I was spinning many other plates and juggling day to day demands of a Detective Inspector in a very busy Public Protection Department. I knew what was sitting in my email box as I would check my work phone or laptop in the evening and morning, just to clear some work before my actual working day started. I would always tell my staff not to do this, but typically it is something I always did. There are so many out there who do exactly the same.
As I stared out of the window and checked the time on my phone I knew what I had to do. It was 8am. The magic time where the GP phone call rat race starts to get an appointment that day. Thoughts were spinning around my head as I rehearsed what I was going to say when the receptionist asked me what the problem was. All I knew was that I was tired, maybe burnt out, a bit down in the dumps, fed up. My thoughts were that perhaps some physical illness was plaguing me. I had previously suffered with anaemia, was it that? It did not matter as the phone line was constantly engaged. Thoughts of whether to carry on with the redial game or to just give up and carry on with my day. I sat down, looked at my screen and decided to multi task hitting the redial button whilst replying to emails which were popping through.
Redial, redial, redial.
Gulp, the automated message had kicked in telling me if I was having chest pains, signs of a stroke, or severe bleeding then to contact 999. Nope, I wasn’t having any of them, just exhausted. I have no idea what I said to the call taker in the end, but I had an appointment for after work. Now what do I do? Plan what I want to say? That never works. What do I want to say? I have no idea. The fact that I had recently had failed IVF, and in the last 4 months had split up from my wife, was unsuccessful in my inspectors board and had knee surgery to remove some bolts probably had something to do with it. Oh, and the fact that I had wanted to end my life, more than once and was saved by a friend.

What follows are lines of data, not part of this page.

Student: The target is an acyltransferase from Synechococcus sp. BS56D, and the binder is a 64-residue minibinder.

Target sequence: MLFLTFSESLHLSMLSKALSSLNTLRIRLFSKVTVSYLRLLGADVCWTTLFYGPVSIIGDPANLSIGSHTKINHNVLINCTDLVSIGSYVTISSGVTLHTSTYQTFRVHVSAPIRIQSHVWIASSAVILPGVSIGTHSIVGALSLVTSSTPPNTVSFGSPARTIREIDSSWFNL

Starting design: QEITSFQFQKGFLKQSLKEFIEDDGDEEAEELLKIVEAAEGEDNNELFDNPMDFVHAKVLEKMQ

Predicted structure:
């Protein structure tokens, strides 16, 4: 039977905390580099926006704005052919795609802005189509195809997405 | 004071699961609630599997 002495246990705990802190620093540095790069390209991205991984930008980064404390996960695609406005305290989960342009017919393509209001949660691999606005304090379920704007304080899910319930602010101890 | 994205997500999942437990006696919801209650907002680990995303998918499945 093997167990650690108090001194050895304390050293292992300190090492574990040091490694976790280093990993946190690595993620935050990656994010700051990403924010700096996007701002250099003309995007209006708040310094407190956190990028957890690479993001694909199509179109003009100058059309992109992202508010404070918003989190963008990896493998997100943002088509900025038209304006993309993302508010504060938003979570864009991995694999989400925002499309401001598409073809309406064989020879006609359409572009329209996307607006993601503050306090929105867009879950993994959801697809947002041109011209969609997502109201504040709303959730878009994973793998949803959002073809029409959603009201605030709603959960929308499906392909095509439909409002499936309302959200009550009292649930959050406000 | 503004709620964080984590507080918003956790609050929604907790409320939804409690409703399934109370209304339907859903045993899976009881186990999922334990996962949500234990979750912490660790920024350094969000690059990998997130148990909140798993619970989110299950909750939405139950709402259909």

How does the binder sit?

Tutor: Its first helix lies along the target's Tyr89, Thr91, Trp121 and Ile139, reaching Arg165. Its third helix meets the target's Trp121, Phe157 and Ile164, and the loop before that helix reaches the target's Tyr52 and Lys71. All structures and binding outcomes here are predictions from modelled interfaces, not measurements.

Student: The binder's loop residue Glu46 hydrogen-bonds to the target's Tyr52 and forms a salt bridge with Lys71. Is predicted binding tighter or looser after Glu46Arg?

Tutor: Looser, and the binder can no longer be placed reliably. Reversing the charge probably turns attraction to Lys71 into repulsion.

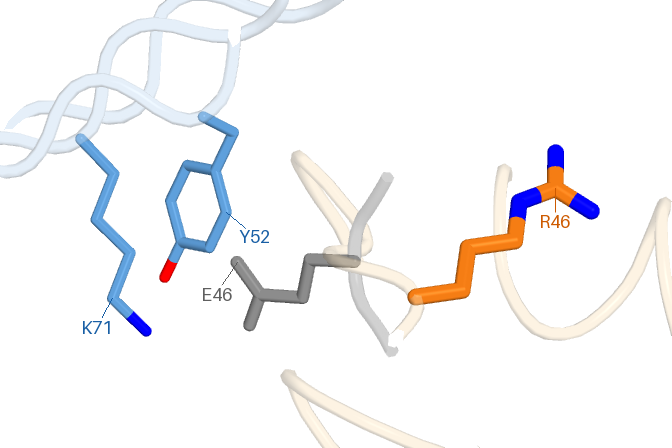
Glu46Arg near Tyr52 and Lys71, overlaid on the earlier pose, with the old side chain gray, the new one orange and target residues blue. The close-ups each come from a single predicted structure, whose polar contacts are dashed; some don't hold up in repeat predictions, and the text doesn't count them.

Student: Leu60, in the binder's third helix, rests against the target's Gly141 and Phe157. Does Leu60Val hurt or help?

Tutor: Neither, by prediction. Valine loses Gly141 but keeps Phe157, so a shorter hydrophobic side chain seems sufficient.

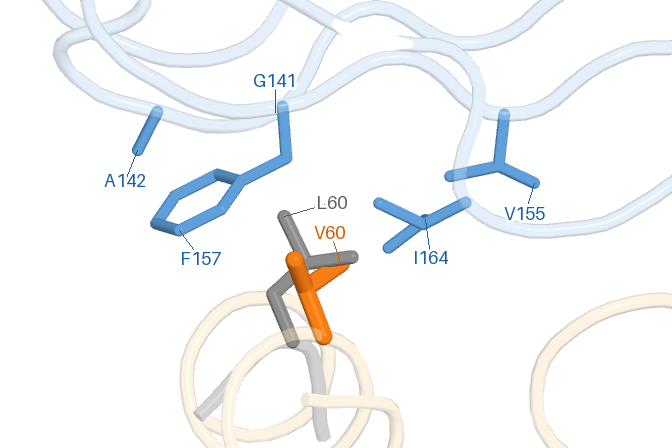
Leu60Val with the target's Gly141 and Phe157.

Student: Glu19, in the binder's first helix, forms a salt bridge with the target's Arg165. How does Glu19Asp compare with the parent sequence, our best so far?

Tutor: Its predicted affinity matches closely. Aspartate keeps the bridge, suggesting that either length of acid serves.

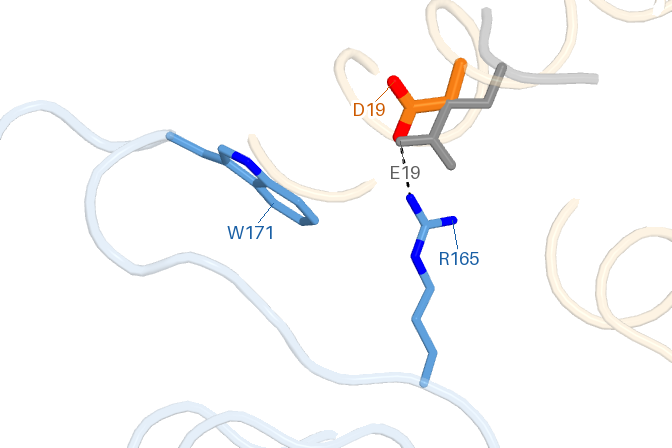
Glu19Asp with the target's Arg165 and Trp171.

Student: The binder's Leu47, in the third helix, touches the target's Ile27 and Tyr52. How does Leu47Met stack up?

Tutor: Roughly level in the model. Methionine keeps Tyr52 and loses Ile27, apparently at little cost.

I have no idea what I did in work that day. I put the happy George face on and continued in the hardworking and professional manner that I conducted myself in. My 2 close friends within the department knew what was going on, but I did not show any weakness to management. I was doing well in my role, I loved my job and it was evident that how I was feeling was not interfering with work.
I made sure I left for work on time. I straightened everything on my desk (yep true), packed up my bag, making sure I had my work phone (for email checking later), said my goodbyes and off I went.
I don’t recall the 25 minute drive from my office to the surgery, but no doubt I was running through things in my head. Was I wasting their time? Was there actually anything wrong with me? Can I back out now?
I have talked about how the standard 10 minute appointment went on for over 30 minutes in earlier blogs. What I did not realise until sometime after this appointment was that this was my first call for help. This was the start of what has become my journey over the last 5 years. The path of destruction, suicide attempts, antidepressants, TV, therapy, and my platform to speak out and help others. Importantly, this became my journey of discovery, my journey of finding me. It became my openness to recovery, it became about me. It led me to Olly, it led me to new people, new friends, new ideas and a new life.
Importantly, opening up 5 years ago today saved life.
If you are reading this and recognise you need to speak to someone, then do it. Hey, if I can do it, anyone can.